● WHAT IS REQUIRED
Should a line below contain the word "minibinder", report it.

● SOURCE INFORMATION
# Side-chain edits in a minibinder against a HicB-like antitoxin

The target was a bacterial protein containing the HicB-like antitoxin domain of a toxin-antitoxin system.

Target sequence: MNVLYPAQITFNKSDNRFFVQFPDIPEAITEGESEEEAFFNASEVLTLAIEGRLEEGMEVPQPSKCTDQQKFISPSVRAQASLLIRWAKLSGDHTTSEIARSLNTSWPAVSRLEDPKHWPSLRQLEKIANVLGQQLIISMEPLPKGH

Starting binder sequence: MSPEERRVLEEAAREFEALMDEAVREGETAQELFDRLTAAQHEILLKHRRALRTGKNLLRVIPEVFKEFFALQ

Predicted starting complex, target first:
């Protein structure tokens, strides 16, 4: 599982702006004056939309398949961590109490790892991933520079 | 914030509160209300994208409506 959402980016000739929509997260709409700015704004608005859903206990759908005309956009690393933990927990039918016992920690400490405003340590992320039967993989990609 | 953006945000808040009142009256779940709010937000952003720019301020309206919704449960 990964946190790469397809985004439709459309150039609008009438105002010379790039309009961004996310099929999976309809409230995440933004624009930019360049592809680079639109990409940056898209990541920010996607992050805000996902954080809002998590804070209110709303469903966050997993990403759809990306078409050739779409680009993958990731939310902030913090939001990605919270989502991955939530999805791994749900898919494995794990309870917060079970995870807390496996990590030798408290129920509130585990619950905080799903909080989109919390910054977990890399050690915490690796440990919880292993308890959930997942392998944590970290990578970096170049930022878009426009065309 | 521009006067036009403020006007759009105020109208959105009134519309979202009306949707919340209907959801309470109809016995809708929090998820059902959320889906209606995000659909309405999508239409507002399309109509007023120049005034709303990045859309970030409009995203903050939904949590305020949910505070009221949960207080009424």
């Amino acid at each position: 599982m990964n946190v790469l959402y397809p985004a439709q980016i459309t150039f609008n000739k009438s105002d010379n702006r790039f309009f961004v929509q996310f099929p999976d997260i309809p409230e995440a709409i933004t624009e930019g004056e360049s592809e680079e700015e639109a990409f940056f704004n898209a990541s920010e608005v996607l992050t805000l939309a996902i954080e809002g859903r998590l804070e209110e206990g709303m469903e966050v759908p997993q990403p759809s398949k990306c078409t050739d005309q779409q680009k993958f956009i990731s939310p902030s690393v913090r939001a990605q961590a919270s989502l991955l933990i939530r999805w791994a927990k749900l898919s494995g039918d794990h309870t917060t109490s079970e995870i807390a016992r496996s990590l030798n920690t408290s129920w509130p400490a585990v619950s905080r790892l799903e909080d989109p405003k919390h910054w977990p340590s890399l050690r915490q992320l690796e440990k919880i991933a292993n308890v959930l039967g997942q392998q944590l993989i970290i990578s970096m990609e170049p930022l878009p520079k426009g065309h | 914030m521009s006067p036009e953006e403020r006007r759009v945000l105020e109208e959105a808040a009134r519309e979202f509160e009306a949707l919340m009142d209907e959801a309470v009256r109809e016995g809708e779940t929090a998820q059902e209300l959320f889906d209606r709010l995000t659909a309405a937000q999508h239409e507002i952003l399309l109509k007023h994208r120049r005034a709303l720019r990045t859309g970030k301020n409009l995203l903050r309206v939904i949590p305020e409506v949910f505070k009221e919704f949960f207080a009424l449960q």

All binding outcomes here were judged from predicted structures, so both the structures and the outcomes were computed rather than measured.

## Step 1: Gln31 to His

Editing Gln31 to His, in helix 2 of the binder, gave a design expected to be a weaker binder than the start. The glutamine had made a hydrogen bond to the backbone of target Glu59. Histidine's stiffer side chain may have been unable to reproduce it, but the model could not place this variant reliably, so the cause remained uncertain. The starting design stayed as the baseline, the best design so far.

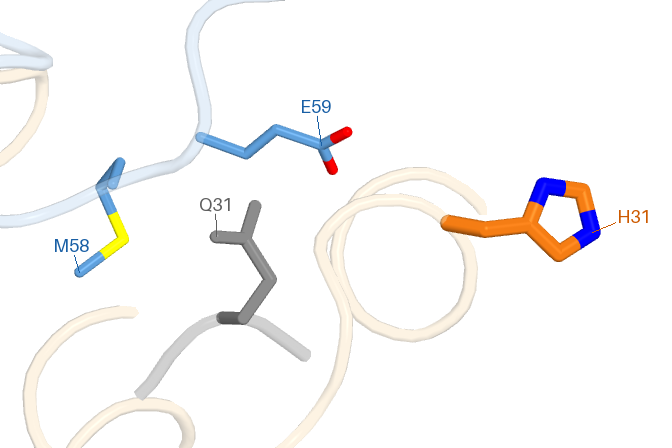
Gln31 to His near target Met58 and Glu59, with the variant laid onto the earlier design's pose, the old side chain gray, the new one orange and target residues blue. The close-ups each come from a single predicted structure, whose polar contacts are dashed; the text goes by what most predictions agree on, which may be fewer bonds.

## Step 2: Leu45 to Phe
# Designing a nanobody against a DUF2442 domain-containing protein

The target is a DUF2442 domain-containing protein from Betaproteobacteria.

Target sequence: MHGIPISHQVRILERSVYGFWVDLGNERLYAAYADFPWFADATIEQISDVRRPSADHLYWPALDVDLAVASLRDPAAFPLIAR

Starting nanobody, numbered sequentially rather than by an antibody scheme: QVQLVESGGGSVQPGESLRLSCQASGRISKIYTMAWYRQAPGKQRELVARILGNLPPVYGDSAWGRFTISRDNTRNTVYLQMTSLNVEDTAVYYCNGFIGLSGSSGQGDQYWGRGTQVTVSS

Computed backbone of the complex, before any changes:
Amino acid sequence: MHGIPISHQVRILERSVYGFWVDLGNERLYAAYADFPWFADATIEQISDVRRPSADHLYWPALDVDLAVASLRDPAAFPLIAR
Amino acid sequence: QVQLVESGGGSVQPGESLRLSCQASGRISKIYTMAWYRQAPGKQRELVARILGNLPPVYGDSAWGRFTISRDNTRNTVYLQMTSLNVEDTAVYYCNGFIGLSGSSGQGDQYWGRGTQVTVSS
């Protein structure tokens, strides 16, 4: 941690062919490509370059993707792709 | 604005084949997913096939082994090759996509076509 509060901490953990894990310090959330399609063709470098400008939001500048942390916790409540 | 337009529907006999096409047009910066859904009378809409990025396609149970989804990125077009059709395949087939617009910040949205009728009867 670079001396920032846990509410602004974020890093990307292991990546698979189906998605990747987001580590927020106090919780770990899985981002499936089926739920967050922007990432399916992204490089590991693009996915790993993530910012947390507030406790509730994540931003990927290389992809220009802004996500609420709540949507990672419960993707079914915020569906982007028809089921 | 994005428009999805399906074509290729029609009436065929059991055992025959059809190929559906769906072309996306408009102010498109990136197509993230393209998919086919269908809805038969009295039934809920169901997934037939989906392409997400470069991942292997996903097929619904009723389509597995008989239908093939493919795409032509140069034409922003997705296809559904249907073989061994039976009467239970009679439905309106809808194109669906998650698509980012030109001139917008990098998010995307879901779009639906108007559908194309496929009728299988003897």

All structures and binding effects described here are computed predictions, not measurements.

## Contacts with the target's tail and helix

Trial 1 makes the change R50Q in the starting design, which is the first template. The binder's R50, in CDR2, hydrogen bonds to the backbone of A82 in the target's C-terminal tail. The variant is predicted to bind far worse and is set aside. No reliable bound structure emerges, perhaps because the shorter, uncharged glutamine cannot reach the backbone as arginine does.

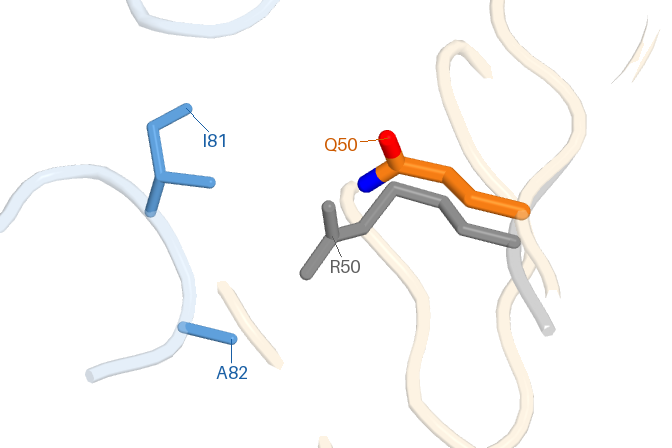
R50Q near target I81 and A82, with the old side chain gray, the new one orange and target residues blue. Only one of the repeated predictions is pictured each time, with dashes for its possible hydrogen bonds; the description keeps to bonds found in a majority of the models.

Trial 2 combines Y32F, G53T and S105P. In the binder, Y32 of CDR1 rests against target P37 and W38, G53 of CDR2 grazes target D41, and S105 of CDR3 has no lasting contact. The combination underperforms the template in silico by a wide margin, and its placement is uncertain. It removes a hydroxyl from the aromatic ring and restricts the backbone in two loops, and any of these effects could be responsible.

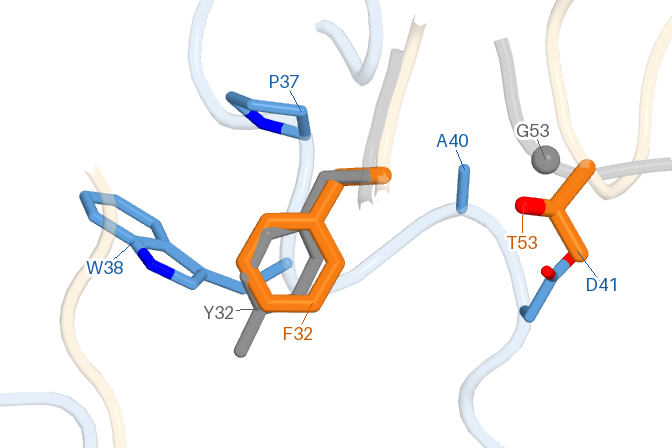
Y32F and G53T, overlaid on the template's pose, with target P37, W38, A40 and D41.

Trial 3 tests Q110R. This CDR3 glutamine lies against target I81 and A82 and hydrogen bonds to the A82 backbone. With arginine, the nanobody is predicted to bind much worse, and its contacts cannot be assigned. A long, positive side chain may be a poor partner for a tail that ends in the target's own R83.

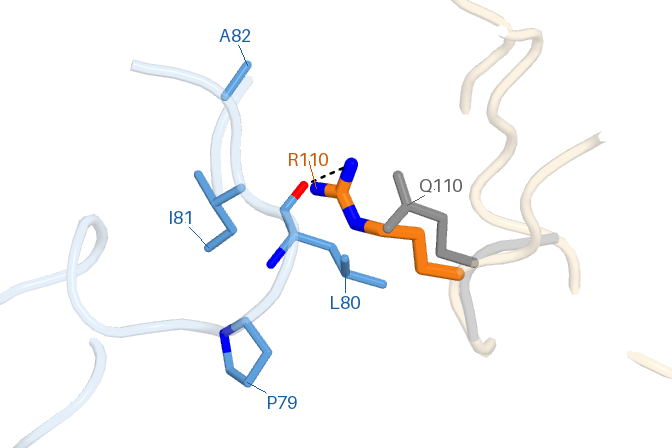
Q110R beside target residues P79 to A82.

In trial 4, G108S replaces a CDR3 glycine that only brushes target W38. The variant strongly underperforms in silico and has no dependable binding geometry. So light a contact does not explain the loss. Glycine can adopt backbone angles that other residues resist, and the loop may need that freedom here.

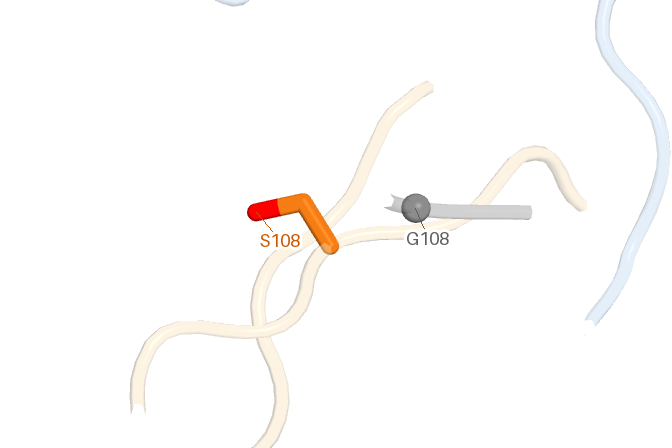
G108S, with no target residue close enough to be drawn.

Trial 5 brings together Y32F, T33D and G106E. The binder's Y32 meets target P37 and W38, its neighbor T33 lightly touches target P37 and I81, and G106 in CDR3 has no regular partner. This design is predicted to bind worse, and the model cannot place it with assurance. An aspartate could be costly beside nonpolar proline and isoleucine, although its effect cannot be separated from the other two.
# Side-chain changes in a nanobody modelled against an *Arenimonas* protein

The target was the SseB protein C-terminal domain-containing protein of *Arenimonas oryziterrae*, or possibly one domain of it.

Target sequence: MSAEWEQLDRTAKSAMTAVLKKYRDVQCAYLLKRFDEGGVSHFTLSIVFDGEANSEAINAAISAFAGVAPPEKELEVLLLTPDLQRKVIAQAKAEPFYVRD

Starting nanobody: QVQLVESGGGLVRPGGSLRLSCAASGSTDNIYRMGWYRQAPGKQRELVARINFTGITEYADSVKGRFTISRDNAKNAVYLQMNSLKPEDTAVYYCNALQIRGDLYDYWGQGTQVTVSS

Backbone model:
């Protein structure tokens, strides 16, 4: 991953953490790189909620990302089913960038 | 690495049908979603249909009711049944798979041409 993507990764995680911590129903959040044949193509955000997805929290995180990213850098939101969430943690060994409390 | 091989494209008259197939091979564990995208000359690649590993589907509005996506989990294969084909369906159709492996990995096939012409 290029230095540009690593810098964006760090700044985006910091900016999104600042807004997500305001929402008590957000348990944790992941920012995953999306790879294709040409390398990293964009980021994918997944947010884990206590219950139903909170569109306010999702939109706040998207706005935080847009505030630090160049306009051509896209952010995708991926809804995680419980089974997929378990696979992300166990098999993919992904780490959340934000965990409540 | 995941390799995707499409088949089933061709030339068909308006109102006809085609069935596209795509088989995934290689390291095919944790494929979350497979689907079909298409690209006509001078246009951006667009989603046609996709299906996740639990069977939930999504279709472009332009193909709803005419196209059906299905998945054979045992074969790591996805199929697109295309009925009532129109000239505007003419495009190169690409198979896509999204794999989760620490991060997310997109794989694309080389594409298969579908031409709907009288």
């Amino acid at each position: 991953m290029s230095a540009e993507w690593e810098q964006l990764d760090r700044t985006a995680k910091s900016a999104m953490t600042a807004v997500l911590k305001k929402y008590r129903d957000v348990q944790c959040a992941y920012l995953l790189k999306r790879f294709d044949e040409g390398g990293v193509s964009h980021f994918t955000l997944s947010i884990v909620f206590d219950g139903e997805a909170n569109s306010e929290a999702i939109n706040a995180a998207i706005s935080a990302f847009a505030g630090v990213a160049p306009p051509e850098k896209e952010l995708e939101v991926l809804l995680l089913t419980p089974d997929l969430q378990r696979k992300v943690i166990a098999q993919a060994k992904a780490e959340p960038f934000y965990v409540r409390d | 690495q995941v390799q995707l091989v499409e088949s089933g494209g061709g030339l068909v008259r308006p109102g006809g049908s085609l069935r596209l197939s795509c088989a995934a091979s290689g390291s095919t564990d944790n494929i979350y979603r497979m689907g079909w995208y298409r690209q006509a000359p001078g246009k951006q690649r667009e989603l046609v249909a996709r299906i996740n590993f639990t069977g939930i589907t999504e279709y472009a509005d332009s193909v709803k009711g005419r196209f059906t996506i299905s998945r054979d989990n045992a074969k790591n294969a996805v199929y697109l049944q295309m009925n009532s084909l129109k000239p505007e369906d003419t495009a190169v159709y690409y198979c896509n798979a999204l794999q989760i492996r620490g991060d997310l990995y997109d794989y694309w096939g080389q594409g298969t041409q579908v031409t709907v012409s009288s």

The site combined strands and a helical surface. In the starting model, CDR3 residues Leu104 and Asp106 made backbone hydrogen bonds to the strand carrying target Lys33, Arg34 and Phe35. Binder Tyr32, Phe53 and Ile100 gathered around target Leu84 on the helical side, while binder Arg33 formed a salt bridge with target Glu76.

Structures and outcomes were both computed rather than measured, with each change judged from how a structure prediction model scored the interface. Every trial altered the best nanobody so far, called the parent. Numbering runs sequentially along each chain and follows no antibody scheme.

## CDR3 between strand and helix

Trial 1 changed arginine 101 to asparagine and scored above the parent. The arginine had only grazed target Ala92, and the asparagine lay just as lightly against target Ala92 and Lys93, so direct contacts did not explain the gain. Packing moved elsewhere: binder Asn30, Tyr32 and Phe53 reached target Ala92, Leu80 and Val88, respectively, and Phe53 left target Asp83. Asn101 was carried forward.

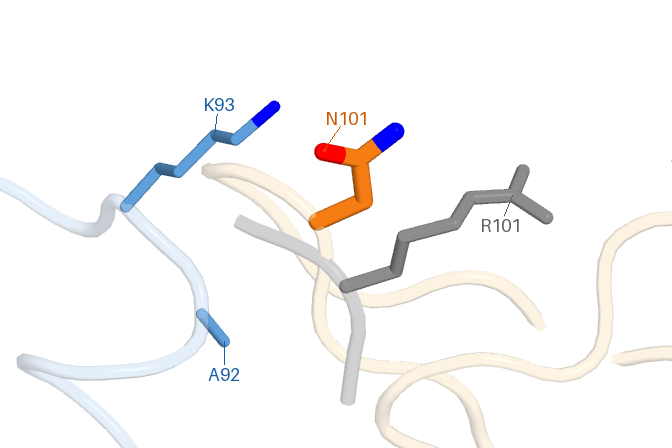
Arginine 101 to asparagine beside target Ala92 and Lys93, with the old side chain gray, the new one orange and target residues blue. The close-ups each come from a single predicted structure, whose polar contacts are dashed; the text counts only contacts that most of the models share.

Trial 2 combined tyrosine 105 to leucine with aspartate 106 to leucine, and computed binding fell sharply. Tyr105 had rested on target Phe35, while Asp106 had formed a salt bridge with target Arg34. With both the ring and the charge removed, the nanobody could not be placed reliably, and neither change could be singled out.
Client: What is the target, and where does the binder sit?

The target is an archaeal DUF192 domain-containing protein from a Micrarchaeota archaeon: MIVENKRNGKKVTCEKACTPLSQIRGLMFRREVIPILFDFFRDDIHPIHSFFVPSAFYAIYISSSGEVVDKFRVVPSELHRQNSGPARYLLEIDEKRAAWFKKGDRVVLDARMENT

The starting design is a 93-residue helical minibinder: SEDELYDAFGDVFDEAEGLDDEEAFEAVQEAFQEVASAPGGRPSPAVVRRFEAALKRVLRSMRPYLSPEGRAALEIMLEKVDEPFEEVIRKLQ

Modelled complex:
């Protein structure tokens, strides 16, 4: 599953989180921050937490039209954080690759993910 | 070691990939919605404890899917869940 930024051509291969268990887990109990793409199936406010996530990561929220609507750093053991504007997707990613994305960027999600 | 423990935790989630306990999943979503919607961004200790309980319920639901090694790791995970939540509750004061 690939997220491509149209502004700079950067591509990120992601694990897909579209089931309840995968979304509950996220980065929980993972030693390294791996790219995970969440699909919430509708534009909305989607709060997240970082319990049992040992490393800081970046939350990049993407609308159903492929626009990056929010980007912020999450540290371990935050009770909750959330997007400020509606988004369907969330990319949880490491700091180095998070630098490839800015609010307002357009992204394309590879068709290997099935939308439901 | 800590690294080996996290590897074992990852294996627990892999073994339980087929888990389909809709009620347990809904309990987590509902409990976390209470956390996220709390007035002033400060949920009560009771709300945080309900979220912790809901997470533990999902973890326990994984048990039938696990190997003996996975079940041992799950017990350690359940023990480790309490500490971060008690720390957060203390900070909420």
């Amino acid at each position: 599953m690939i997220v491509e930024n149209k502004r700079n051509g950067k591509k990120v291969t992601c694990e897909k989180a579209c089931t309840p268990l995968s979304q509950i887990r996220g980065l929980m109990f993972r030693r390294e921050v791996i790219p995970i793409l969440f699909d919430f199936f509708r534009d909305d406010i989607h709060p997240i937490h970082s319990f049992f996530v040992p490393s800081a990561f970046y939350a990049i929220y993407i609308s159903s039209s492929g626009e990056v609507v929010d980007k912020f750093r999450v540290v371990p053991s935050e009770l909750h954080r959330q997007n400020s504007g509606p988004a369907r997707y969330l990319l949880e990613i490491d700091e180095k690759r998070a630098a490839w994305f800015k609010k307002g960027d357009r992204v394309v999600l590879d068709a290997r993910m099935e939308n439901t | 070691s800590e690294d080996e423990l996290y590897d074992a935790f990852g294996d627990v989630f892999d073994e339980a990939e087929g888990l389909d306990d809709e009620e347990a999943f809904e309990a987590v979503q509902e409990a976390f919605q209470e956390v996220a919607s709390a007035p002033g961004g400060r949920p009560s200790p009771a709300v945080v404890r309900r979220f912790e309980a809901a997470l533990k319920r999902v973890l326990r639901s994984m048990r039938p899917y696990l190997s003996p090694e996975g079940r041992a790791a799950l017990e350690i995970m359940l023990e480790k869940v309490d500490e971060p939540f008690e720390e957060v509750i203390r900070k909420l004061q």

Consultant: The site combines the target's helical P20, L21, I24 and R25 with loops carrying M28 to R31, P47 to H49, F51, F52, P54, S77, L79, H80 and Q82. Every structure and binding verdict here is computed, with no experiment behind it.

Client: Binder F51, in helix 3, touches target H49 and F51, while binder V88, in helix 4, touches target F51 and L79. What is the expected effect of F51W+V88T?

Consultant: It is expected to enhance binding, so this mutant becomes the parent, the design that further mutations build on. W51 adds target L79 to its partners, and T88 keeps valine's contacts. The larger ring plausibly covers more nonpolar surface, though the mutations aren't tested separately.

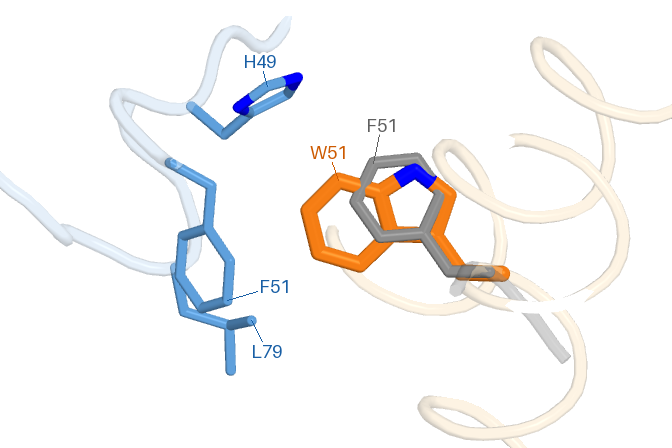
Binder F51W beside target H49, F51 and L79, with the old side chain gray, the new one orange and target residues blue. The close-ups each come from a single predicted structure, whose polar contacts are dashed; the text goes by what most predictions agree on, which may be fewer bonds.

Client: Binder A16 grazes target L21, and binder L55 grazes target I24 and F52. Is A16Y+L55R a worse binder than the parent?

● TASK OUTPUT
# Side-chain edits in a minibinder against a HicB-like antitoxin
The starting design is a 93-residue helical minibinder: SEDELYDAFGDVFDEAEGLDDEEAFEAVQEAFQEVASAPGGRPSPAVVRRFEAALKRVLRSMRPYLSPEGRAALEIMLEKVDEPFEEVIRKLQ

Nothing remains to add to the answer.